Linderoth arbeitet als Investmentbanker in London, der Stadt der Ausländer, wie er sie nennt. Von denen gibt es in seiner Denke zwei Arten. Die eine, der er angehören möchte, mischt sich unauffällig unter die echten Londoner und versucht, es ihnen gleichzutun. In allem – und besonders darin, Erfolg zu haben, es zu etwas zu bringen. Die Anderen bleiben unter sich, sie vermischen sich nicht mit den Londonern sondern putzen deren Wohnungen, hüten ihre Babys und reinigen die Straßen dieser pulsierenden Stadt. Die Beziehungen, die er führt, sollen vor allem eins sein – unaufgeregt. Die Frauen unbedingt ein wenig angepasst, sie müssen akzeptieren, dass sein Beruf die erste Geige spielt und er gerne auch tageweise das Gefühl des Singles zurückerobern möchte: alleine ausgehen, flirten vielleicht – ohne, dass sich das aber gegen seine Partnerin richtet. Über seine Gefühle zu sprechen hat er nie gelernt und erachtet es mittlerweile auch als überflüssig. Seine Partnerschaften verfolgen von einem ersten Anflug der Verliebtheit an ein bestimmtes Muster, das abgeschlossen wird damit, dass die Frau ihn irgendwann aufgibt und geht. Zuvor aber hat er sich ohnehin aus Langeweile bereits so weit von ihr zurückgezogen, dass er kaum mehr wahrnehmbar ist.
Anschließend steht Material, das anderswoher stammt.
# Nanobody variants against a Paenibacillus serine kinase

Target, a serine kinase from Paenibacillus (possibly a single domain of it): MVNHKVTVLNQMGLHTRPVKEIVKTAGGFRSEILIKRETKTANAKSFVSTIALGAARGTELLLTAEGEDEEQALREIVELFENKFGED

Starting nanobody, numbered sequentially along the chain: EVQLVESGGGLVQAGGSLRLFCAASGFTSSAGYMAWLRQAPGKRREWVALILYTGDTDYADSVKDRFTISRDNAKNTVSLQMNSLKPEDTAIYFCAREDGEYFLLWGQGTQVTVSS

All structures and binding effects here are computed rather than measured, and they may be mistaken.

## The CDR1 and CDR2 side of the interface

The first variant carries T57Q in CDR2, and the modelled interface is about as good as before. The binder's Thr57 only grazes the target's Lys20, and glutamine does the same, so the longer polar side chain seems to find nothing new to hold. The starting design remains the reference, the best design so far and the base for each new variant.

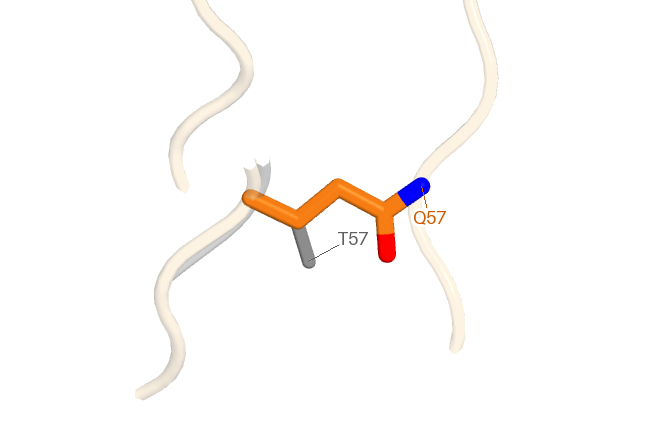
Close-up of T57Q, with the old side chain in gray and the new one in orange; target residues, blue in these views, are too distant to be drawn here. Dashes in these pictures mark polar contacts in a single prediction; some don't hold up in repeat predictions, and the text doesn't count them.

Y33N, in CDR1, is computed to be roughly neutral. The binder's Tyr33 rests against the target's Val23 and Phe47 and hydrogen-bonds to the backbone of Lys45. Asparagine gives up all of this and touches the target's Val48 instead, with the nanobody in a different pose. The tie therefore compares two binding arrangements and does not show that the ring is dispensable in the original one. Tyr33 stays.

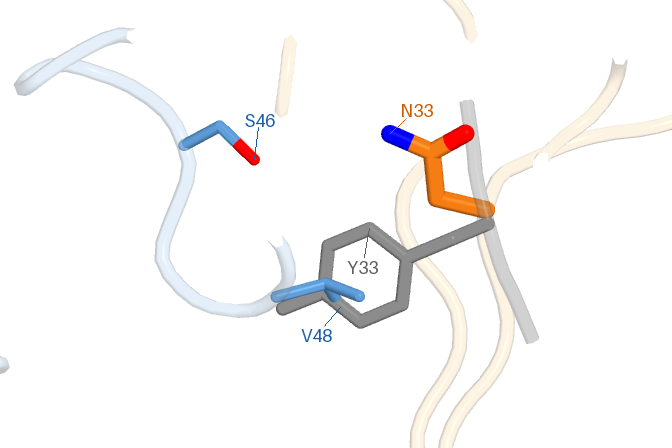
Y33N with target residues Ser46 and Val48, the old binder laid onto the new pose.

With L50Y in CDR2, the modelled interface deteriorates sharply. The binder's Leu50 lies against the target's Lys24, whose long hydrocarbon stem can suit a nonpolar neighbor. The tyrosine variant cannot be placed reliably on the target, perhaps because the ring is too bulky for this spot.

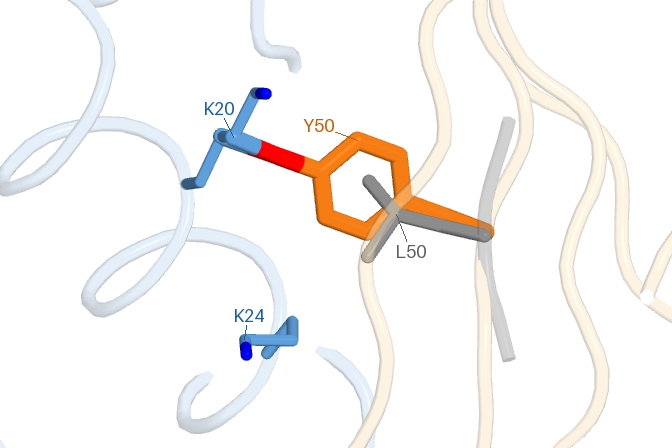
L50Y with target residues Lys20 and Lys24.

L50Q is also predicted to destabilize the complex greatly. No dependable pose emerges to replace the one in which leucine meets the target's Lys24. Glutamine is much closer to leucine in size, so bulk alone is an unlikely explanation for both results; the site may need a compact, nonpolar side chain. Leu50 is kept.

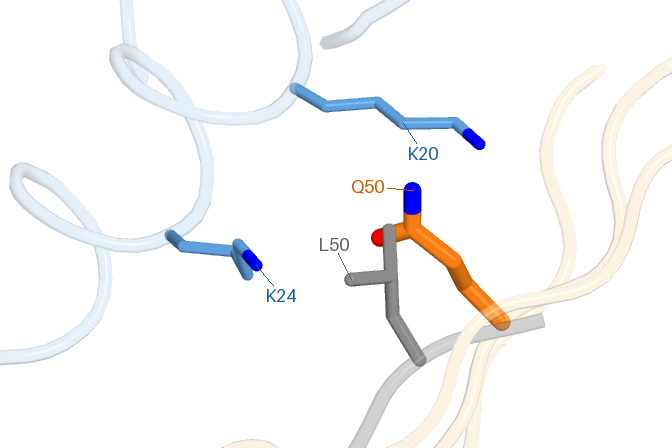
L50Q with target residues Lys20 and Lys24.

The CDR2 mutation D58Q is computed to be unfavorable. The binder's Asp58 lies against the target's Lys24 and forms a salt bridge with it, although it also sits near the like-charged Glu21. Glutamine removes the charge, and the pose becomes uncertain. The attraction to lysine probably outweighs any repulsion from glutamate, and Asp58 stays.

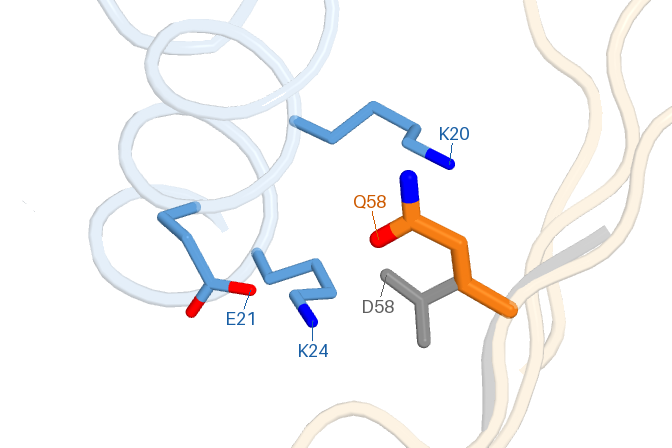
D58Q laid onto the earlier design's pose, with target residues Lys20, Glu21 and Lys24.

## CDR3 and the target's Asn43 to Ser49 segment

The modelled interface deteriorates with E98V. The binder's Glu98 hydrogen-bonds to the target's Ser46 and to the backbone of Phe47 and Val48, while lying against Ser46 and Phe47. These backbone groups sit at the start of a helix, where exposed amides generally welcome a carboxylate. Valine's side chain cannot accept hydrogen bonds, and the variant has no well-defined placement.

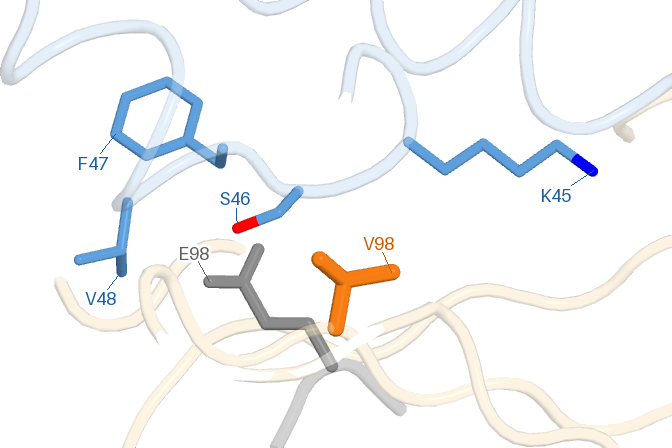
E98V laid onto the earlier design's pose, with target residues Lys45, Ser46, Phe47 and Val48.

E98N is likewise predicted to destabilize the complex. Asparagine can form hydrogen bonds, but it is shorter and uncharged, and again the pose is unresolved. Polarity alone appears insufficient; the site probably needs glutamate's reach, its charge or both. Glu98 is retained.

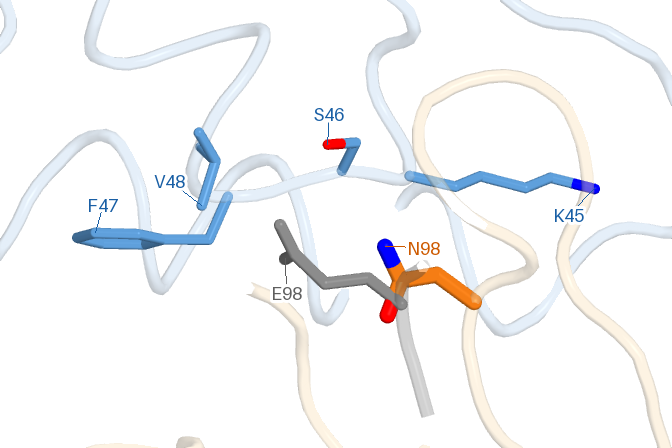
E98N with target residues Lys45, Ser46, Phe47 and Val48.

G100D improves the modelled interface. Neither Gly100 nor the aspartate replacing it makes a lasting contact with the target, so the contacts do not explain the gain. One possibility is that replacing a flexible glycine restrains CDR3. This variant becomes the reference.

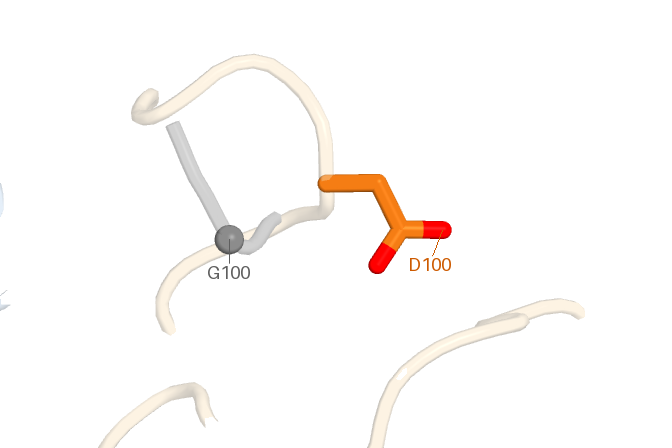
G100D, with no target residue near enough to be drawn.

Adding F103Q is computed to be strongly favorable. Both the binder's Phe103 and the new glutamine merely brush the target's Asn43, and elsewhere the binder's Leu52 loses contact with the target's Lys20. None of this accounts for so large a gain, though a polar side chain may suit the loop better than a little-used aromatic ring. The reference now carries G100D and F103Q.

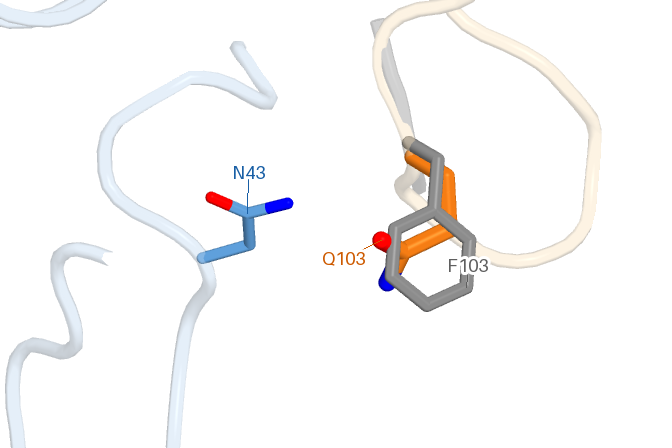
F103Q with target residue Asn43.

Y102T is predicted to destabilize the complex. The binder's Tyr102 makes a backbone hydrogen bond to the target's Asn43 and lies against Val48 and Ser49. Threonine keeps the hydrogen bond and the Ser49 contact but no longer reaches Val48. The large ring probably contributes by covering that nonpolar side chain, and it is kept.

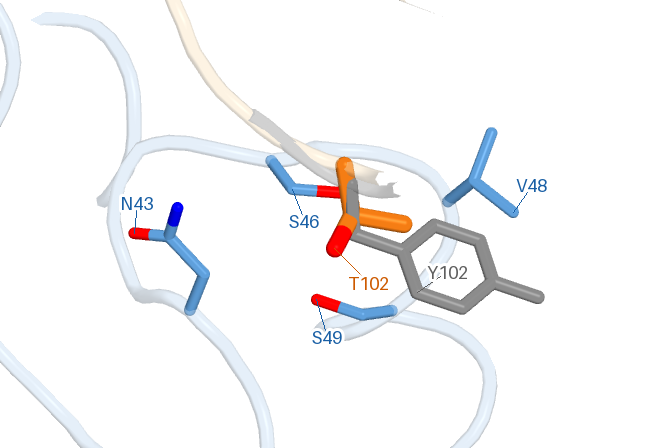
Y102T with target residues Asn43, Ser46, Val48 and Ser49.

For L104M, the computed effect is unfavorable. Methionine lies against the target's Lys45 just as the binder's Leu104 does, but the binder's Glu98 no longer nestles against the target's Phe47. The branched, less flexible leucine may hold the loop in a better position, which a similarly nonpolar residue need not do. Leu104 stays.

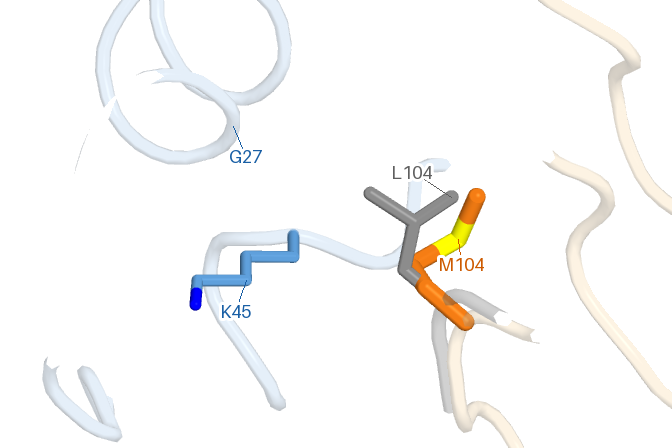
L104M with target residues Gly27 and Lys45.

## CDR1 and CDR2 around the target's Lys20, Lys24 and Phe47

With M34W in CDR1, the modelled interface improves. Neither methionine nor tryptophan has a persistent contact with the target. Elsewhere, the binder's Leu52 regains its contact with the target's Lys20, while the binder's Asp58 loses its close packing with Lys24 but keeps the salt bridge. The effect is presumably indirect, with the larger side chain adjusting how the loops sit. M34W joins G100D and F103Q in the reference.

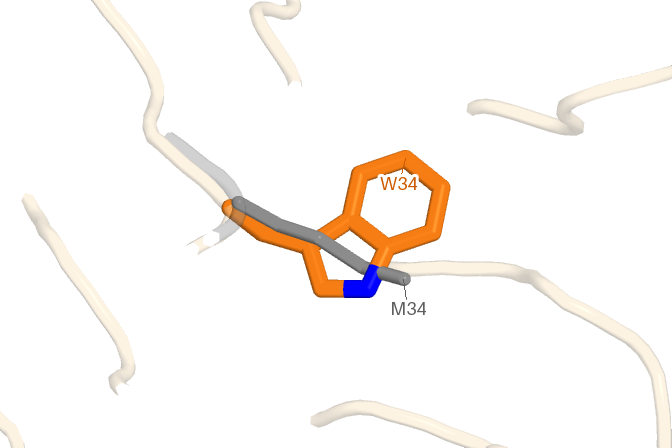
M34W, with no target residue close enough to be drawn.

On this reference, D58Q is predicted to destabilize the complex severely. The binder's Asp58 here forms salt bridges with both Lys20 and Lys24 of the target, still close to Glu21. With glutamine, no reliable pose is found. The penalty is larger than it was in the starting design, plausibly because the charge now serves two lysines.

Ein Leben nach festen Mustern. (Foto: Verlag)

Ein Leben nach festen Mustern. (Foto: Verlag)

Als er beruflich in der Ukraine zu tun, hat lernt er die junge Larissa kennen; die beiden verlieben sich. Verärgert über die abweisenden Reaktionen seines Umfeldes auf dieses von ihm als so selten und echt empfundenen Gefühls und besessen von dem Wunsch, alles „richtig“ zu machen – und Larissa die Aufrichtigkeit seiner Gefühle zu beweisen –, heiratet er die 11 Jahre jüngere Frau nach vier Monaten und holt sie zu sich nach London. Schnell ergeben sich in ihrer jungen Ehe erste Probleme. Tobias ist der Doppelbelastung von Jobs und einer echten Beziehung nicht gewachsen, während Larissa, die sich an der Musikhochschule beworben hat und vorerst nichts tun kann, als auf das Ergebnis der Aufnahmeprüfung zu warten, sich zusätzlich zum Heimweh zu langweilen beginnt. Zum Entsetzen ihres Mannes freundet sie sich mit seiner Putzfrau an, Monika, einer gleichaltrigen Polin. Anstatt durch die früher stets erhoffte Liaison mit einer echten Londonerin den letzten Schritt auf die aus seiner Sicht richtige Seite der Stadt zu schaffen, scheint er nun abgerutscht in das London, vor dem er seit jeher flieht. Larissa spürt seinen wachsenden Unwillen, der doch zum Teil auch aus der Unsicherheit über seine eigene Gefühlswelt rührt, will ihm helfen, nahe sein. Doch er weist sie ab und schafft es erneut nicht, seine Gefühle zu artikulieren.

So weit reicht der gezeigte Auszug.